*TO DO*
Going line by line through the data below, report how many lines include the word "MKTRVQLYVEGVRAALRAAPGFPAKVEDSPVRAHTFVQDRVITVQPGSETVTEGATPRVNRVREIHLLVHTAGDNGLDLSESIFGAAHPIVMSFSGPGLVQVQELRTDEPRYANGDLERQVITKRYLFYYQTADDSLSE", with nothing added.

[Start of section]

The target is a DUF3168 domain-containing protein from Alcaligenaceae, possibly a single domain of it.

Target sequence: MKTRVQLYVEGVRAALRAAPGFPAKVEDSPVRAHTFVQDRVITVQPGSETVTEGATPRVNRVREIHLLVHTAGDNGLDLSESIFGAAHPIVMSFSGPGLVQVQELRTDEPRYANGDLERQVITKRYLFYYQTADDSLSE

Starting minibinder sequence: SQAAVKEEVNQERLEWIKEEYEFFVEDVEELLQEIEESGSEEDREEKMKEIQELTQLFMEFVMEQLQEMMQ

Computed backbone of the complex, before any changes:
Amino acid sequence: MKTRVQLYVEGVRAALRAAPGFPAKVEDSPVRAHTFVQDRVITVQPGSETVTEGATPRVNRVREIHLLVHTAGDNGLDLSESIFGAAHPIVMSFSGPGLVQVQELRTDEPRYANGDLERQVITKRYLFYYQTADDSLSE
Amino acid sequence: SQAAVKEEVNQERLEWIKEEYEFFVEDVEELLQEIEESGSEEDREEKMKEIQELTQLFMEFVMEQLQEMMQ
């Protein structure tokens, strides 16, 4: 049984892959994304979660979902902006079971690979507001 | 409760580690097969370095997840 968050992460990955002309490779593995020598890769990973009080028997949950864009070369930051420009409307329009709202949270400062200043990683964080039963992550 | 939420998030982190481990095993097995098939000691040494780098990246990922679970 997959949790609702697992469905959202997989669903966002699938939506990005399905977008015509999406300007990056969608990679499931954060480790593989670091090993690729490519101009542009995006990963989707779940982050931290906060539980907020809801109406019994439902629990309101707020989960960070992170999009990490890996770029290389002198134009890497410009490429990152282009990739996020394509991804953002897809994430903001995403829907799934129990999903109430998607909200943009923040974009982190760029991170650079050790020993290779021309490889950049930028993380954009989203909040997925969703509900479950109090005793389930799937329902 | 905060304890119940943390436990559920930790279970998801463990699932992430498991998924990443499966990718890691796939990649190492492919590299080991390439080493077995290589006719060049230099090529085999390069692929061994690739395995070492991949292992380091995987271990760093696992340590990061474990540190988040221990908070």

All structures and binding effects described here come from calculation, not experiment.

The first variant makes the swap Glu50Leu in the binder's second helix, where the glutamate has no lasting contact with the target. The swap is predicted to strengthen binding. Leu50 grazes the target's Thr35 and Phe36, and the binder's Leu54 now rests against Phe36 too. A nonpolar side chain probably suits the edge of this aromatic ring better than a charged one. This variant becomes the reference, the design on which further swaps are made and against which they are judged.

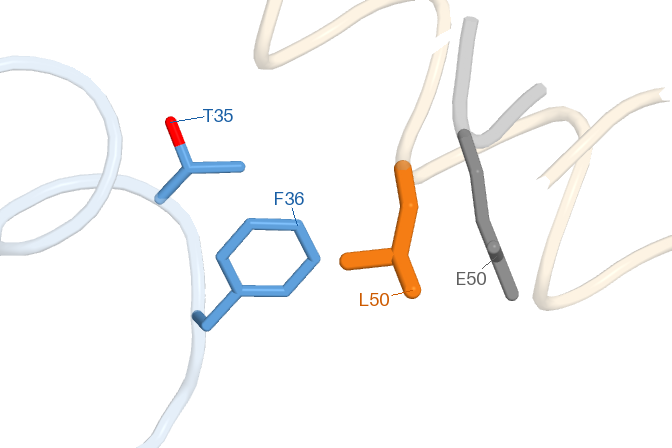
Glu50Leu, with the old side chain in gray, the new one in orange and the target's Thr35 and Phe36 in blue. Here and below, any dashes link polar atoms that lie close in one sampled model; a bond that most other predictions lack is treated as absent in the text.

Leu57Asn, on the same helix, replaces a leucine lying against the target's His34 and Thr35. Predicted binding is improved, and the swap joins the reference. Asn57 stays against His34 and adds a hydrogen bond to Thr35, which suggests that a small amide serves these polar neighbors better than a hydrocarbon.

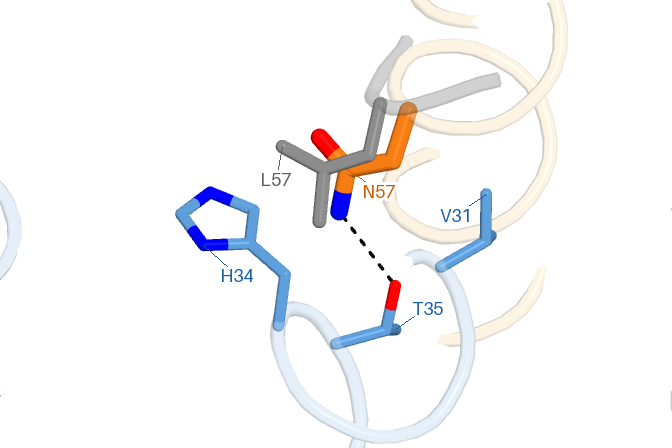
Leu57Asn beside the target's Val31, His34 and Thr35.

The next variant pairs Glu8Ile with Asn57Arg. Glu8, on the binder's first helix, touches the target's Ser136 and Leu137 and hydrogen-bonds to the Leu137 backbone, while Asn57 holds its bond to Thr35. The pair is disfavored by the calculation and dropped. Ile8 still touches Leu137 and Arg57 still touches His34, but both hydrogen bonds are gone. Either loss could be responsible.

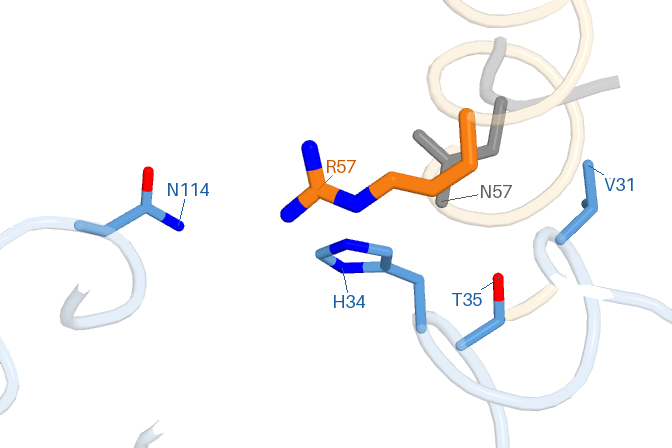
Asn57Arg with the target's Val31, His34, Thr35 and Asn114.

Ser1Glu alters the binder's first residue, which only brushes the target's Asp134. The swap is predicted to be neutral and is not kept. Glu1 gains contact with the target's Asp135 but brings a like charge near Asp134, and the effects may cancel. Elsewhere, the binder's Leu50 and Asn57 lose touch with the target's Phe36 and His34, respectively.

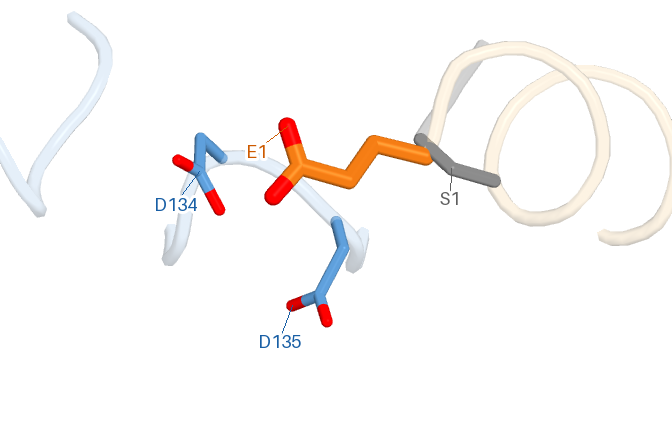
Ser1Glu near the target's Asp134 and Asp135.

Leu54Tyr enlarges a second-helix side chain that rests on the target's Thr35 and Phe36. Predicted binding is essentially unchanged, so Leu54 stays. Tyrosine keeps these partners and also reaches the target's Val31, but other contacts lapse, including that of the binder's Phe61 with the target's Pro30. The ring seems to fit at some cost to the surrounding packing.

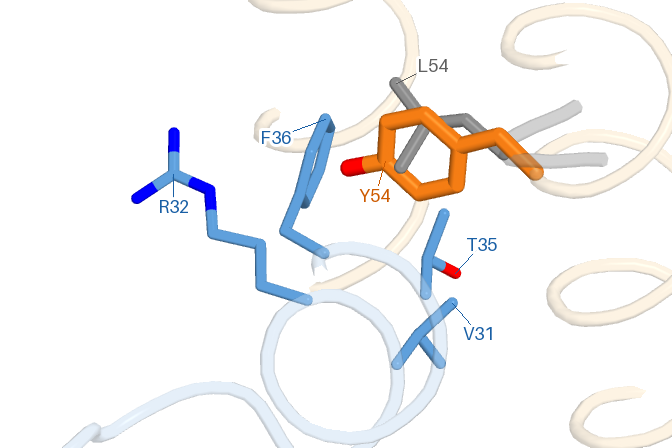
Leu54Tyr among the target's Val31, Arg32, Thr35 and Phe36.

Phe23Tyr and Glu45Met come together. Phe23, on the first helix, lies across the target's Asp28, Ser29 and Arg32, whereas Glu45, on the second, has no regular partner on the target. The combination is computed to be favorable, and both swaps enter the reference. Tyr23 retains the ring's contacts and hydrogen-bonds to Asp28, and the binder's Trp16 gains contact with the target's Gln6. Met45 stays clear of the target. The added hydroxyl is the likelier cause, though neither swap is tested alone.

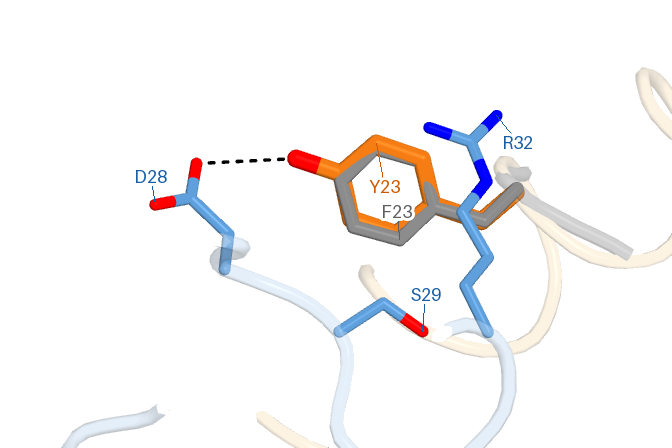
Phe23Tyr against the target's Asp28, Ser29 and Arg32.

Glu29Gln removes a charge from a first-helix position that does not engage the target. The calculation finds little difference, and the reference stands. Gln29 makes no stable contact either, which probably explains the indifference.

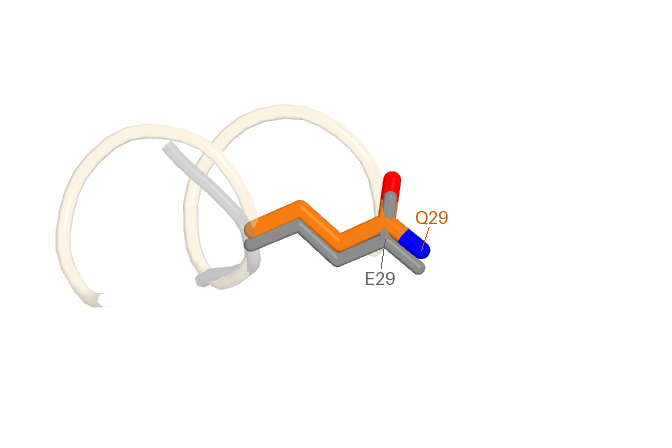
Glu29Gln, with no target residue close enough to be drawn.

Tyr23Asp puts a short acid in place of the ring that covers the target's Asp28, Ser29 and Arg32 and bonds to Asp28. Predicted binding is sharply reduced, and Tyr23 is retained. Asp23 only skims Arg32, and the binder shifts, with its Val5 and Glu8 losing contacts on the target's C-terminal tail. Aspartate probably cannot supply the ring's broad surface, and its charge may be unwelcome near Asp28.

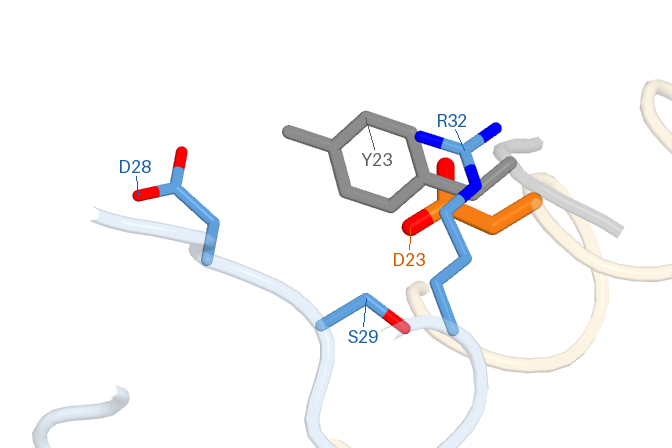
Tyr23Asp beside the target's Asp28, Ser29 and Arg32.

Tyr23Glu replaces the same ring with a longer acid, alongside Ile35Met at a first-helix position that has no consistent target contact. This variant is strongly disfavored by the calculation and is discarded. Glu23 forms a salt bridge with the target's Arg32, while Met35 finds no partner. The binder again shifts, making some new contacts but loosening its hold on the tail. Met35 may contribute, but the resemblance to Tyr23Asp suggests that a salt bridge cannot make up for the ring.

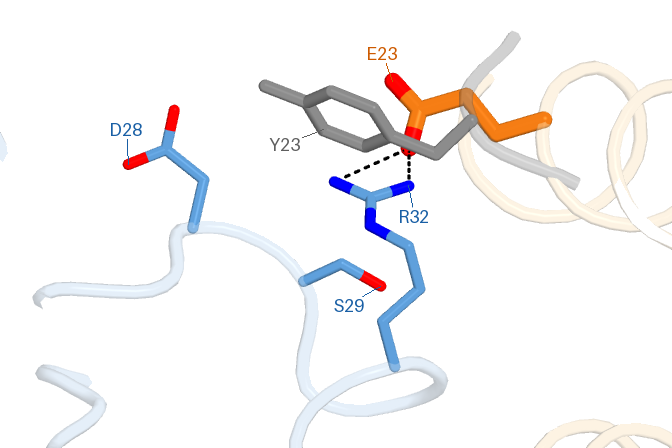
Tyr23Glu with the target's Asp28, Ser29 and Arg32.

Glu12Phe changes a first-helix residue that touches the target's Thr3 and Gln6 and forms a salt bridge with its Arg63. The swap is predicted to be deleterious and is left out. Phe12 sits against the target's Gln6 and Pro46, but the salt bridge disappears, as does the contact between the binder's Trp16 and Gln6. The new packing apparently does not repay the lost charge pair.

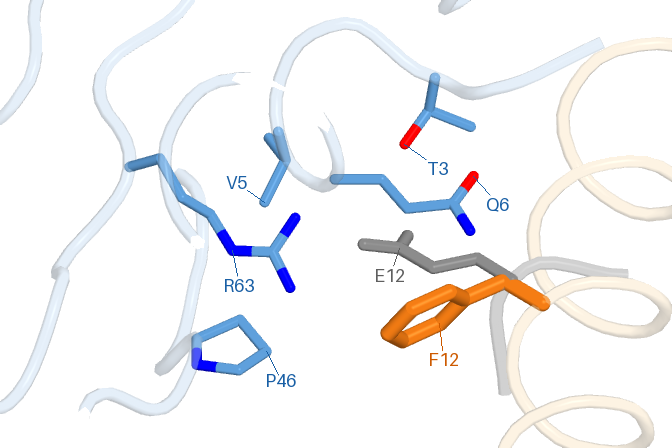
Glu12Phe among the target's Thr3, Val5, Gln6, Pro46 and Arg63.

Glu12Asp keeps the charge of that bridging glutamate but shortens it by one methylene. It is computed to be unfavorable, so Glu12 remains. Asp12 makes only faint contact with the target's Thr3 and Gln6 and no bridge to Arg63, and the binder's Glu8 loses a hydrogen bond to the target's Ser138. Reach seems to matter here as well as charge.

[End of section]

*OUTPUT FOR THIS TASK*
2